## AIM OF THE TASK
Look over the material for the string "surface". Copy every line where it turns up.

## SUPPLIED DATA
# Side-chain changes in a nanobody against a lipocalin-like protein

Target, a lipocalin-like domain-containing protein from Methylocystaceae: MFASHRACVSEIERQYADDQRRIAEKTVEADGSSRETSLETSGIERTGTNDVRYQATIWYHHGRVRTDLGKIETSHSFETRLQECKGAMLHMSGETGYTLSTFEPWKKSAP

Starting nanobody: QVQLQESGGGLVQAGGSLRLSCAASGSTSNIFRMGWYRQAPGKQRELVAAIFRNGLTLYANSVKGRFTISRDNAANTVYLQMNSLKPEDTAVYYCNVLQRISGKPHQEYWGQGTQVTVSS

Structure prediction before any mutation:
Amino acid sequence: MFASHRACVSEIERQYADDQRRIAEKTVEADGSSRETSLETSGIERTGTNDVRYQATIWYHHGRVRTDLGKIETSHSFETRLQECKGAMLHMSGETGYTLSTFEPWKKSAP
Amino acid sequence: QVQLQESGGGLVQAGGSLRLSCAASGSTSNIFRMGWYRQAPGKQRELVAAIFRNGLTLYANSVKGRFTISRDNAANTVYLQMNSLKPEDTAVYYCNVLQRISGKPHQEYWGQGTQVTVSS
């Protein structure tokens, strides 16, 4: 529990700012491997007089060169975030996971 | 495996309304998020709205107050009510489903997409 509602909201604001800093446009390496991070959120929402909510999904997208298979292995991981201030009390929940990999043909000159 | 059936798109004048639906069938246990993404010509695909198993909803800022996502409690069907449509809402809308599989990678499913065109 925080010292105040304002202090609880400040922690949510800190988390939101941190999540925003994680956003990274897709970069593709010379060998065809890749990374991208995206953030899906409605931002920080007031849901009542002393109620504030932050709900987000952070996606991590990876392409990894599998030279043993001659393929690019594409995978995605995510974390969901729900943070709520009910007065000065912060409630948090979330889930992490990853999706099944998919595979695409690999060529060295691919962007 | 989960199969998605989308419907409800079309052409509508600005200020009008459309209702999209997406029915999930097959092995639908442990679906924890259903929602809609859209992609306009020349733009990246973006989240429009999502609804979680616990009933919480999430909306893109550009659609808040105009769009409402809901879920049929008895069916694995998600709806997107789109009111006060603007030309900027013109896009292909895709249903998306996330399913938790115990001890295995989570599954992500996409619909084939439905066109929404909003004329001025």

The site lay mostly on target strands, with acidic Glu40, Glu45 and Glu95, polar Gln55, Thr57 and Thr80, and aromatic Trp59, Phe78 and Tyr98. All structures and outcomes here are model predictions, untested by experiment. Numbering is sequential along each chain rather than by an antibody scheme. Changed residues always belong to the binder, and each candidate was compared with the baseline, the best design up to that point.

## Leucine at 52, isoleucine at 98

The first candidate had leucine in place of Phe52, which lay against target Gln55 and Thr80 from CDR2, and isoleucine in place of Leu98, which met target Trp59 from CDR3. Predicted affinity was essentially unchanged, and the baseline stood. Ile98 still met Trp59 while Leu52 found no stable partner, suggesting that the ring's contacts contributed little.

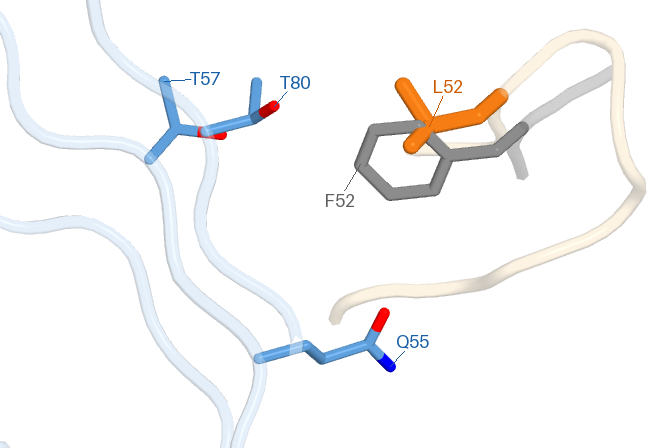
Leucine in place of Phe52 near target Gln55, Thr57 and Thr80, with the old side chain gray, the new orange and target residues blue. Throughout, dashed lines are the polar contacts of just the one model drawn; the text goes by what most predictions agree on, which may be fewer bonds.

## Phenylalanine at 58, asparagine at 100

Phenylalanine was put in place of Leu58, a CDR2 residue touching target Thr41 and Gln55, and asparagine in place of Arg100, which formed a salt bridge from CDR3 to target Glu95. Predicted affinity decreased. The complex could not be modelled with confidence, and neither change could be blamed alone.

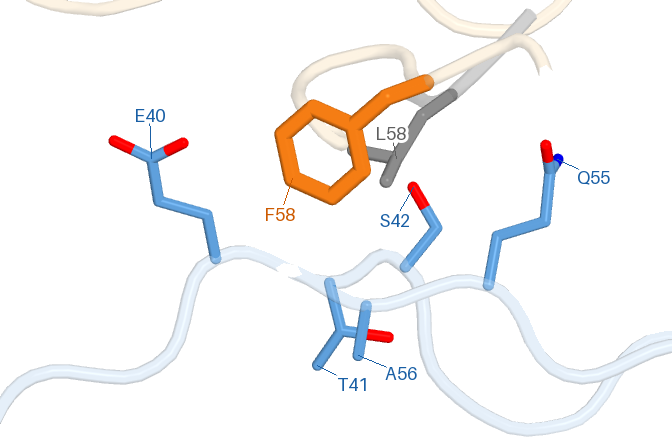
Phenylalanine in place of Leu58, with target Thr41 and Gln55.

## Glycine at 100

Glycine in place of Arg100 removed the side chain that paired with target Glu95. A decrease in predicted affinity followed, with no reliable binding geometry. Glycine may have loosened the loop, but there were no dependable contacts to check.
...
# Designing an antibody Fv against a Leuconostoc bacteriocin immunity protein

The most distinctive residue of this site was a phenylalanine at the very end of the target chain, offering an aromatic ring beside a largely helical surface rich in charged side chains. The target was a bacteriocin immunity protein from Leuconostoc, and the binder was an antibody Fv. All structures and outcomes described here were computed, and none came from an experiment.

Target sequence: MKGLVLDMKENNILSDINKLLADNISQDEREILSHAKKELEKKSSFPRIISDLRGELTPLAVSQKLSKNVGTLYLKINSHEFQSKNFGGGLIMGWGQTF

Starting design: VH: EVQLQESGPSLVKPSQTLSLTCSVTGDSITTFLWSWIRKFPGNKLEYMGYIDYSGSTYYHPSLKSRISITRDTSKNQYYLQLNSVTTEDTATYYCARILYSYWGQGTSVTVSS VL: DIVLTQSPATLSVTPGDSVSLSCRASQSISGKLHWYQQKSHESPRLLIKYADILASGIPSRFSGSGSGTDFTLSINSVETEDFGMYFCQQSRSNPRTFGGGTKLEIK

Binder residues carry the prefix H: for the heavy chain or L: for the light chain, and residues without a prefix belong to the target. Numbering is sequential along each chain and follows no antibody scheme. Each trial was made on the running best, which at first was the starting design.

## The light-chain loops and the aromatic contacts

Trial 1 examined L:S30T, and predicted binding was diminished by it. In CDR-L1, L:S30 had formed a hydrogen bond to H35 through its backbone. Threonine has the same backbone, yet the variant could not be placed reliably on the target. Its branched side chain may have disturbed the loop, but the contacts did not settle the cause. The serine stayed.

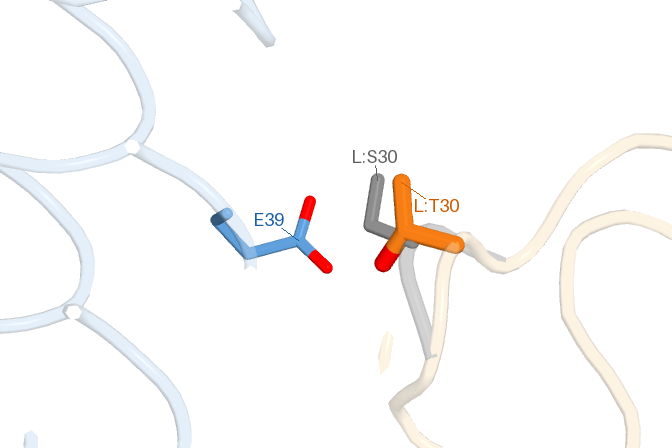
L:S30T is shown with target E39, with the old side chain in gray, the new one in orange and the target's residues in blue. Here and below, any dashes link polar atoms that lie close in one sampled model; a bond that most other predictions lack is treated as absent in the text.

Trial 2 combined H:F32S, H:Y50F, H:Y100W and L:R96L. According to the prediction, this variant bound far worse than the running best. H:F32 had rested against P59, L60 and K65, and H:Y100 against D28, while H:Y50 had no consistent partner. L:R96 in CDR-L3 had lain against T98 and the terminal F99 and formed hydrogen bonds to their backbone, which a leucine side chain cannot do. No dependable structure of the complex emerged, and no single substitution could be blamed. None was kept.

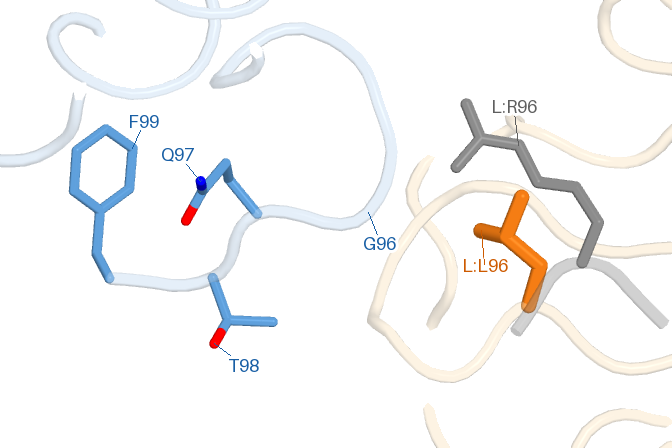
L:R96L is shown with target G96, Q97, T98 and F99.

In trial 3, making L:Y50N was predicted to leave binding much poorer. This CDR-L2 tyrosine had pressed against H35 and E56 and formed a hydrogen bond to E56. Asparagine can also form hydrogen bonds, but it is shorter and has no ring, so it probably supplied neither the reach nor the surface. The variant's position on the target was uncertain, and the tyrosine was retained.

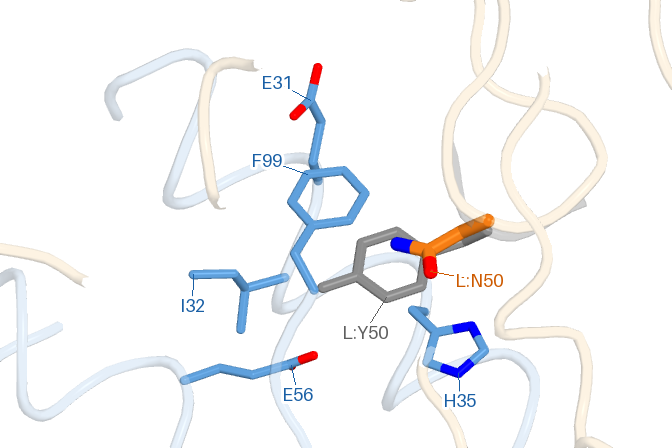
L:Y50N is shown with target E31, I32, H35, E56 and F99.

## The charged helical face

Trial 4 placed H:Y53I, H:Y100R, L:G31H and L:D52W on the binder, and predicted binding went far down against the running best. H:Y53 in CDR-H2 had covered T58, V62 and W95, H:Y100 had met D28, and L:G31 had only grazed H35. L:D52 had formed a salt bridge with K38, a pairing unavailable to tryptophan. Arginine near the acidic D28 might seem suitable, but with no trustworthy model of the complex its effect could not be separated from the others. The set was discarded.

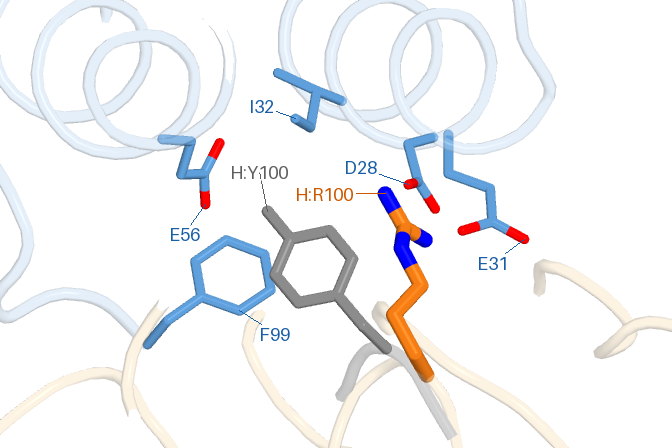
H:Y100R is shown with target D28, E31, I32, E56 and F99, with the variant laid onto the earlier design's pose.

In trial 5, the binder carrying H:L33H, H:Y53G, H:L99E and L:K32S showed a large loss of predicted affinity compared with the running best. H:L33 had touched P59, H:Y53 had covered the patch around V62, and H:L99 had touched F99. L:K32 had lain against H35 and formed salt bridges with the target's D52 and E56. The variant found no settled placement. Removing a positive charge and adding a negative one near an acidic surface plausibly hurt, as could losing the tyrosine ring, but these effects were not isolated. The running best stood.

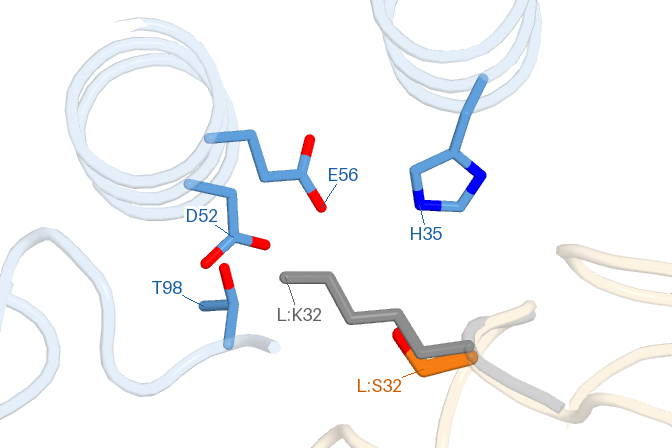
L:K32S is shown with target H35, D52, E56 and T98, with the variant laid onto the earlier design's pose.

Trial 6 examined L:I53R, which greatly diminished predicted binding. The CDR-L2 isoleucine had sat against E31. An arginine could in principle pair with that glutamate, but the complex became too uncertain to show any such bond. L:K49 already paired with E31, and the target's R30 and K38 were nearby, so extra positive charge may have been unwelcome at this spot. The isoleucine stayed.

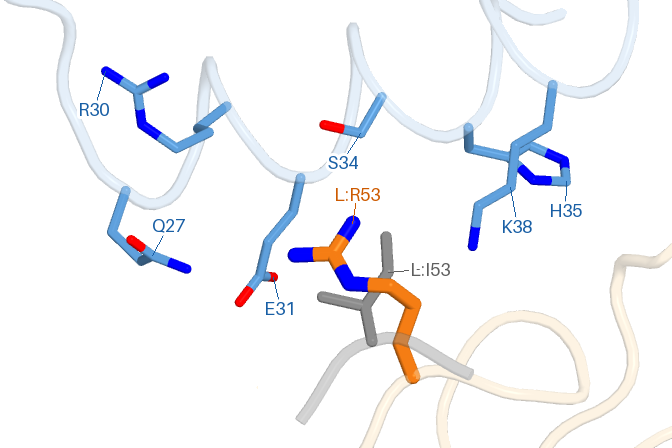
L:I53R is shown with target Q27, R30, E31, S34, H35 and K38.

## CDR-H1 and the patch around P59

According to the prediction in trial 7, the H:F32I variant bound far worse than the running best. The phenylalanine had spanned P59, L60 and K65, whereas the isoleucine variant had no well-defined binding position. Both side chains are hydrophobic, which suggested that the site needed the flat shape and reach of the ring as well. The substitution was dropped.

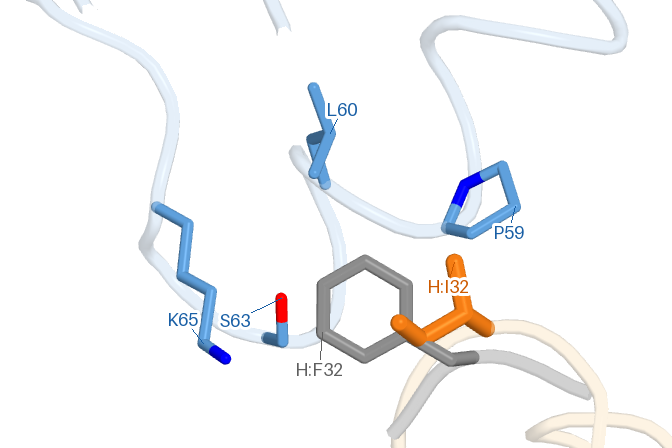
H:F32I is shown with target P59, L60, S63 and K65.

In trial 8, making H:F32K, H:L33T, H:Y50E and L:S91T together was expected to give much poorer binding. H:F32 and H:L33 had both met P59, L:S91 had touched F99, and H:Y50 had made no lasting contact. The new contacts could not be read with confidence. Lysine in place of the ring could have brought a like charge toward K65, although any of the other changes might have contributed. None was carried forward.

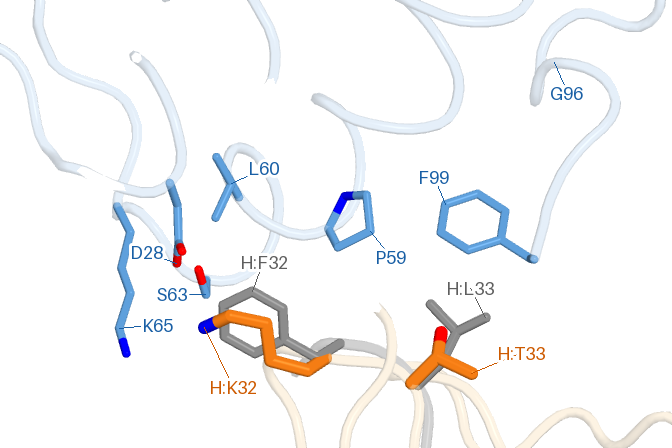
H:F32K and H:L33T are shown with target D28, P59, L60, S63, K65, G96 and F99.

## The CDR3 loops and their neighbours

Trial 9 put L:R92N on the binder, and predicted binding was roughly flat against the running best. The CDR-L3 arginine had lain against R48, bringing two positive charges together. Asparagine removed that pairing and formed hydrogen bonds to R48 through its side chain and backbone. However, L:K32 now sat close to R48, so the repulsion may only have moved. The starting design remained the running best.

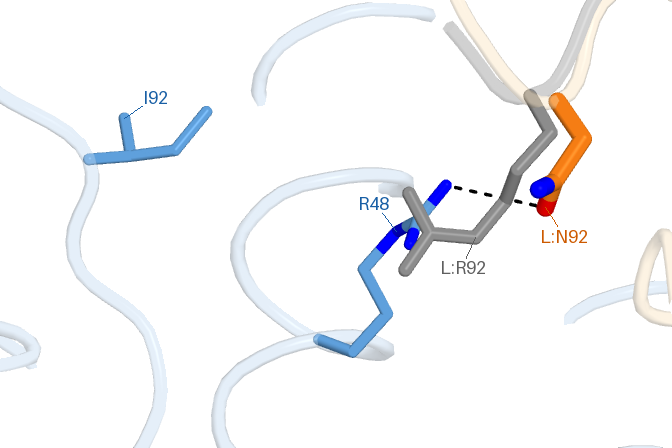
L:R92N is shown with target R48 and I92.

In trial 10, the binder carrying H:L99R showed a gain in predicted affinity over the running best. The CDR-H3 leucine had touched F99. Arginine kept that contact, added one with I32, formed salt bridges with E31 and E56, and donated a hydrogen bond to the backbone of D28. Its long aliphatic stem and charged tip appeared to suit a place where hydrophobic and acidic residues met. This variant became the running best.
==
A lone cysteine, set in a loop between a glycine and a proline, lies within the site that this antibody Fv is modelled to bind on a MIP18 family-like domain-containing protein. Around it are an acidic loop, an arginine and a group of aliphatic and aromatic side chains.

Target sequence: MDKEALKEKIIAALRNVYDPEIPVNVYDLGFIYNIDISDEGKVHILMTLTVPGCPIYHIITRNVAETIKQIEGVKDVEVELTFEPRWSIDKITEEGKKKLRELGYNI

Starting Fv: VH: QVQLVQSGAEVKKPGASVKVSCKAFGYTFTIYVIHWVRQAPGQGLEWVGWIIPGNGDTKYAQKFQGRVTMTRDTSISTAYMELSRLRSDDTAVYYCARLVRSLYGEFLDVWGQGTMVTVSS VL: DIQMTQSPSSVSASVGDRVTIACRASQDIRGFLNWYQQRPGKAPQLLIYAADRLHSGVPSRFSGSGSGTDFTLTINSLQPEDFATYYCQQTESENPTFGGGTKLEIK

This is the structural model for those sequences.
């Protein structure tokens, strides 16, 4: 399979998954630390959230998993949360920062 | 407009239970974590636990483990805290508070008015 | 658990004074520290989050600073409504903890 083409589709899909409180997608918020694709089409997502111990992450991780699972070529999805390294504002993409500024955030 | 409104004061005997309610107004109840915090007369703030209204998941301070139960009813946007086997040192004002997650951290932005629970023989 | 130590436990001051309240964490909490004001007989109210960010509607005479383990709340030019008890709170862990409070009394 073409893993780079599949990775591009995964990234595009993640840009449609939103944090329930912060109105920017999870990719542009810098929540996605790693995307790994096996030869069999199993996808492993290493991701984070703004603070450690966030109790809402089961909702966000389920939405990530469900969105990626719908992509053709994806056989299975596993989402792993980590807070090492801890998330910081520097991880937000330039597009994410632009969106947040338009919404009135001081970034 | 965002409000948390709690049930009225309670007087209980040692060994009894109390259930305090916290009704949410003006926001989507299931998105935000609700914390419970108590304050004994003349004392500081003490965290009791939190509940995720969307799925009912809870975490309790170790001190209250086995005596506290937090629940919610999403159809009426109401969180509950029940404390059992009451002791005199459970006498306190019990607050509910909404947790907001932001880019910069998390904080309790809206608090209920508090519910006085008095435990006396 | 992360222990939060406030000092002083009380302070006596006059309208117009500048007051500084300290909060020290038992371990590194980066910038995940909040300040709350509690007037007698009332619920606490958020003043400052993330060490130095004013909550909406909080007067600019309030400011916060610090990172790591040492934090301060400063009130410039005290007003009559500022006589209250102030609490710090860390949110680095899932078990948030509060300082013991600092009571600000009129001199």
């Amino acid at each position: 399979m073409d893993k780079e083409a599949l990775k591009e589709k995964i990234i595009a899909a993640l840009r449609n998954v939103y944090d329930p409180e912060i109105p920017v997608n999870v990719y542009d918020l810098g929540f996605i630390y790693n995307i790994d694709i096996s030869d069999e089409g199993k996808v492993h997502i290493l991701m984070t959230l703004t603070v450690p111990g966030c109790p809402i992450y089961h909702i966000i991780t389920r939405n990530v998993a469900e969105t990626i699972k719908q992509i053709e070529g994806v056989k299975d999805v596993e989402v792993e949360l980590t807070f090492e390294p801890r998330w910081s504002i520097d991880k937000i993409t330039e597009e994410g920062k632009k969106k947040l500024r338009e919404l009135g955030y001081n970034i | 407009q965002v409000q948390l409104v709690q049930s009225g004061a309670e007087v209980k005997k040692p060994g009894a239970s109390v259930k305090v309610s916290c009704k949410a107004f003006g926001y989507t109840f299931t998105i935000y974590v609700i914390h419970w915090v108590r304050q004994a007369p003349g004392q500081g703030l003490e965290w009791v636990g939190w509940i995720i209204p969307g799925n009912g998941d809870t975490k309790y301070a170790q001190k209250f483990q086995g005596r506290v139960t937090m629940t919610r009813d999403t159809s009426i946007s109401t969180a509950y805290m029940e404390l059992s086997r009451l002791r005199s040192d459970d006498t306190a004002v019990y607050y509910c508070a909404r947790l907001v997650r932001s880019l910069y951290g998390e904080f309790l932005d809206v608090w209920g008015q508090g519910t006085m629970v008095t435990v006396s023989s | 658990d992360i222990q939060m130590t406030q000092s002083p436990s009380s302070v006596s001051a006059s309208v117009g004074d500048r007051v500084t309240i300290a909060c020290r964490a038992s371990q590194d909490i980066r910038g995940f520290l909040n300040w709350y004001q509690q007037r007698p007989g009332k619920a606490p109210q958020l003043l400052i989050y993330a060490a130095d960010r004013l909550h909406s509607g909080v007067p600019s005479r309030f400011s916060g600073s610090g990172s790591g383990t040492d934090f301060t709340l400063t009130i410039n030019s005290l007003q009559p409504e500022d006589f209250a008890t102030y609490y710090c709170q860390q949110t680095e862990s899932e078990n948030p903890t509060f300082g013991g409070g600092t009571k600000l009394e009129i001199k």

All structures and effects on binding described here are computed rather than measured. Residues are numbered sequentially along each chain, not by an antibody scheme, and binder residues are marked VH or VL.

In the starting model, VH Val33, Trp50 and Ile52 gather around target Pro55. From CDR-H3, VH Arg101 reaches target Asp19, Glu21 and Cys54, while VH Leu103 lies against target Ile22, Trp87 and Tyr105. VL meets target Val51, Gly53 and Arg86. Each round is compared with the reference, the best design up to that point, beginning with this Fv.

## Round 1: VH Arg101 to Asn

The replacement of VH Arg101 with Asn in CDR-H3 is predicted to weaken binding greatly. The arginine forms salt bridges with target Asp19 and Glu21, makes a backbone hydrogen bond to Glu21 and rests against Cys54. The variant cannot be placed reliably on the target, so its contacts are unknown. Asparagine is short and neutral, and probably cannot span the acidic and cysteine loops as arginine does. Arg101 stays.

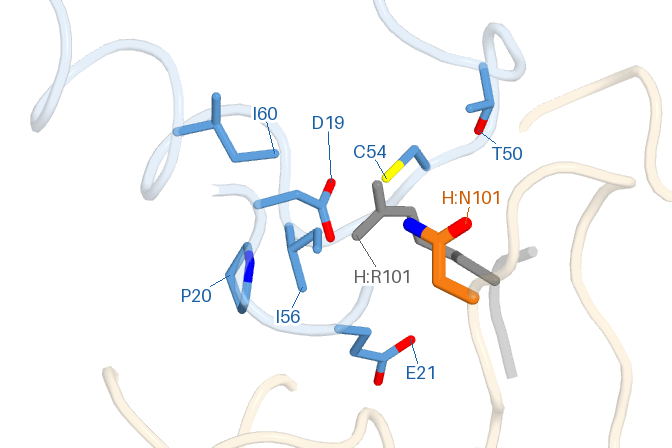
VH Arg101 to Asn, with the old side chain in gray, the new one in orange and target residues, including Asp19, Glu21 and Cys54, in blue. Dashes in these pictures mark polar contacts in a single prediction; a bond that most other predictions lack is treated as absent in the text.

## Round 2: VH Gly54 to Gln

## REPLY
The most distinctive residue of this site was a phenylalanine at the very end of the target chain, offering an aromatic ring beside a largely helical surface rich in charged side chains. The target was a bacteriocin immunity protein from Leuconostoc, and the binder was an antibody Fv. All structures and outcomes described here were computed, and none came from an experiment.
In trial 3, making L:Y50N was predicted to leave binding much poorer. This CDR-L2 tyrosine had pressed against H35 and E56 and formed a hydrogen bond to E56. Asparagine can also form hydrogen bonds, but it is shorter and has no ring, so it probably supplied neither the reach nor the surface. The variant's position on the target was uncertain, and the tyrosine was retained.
In trial 5, the binder carrying H:L33H, H:Y53G, H:L99E and L:K32S showed a large loss of predicted affinity compared with the running best. H:L33 had touched P59, H:Y53 had covered the patch around V62, and H:L99 had touched F99. L:K32 had lain against H35 and formed salt bridges with the target's D52 and E56. The variant found no settled placement. Removing a positive charge and adding a negative one near an acidic surface plausibly hurt, as could losing the tyrosine ring, but these effects were not isolated. The running best stood.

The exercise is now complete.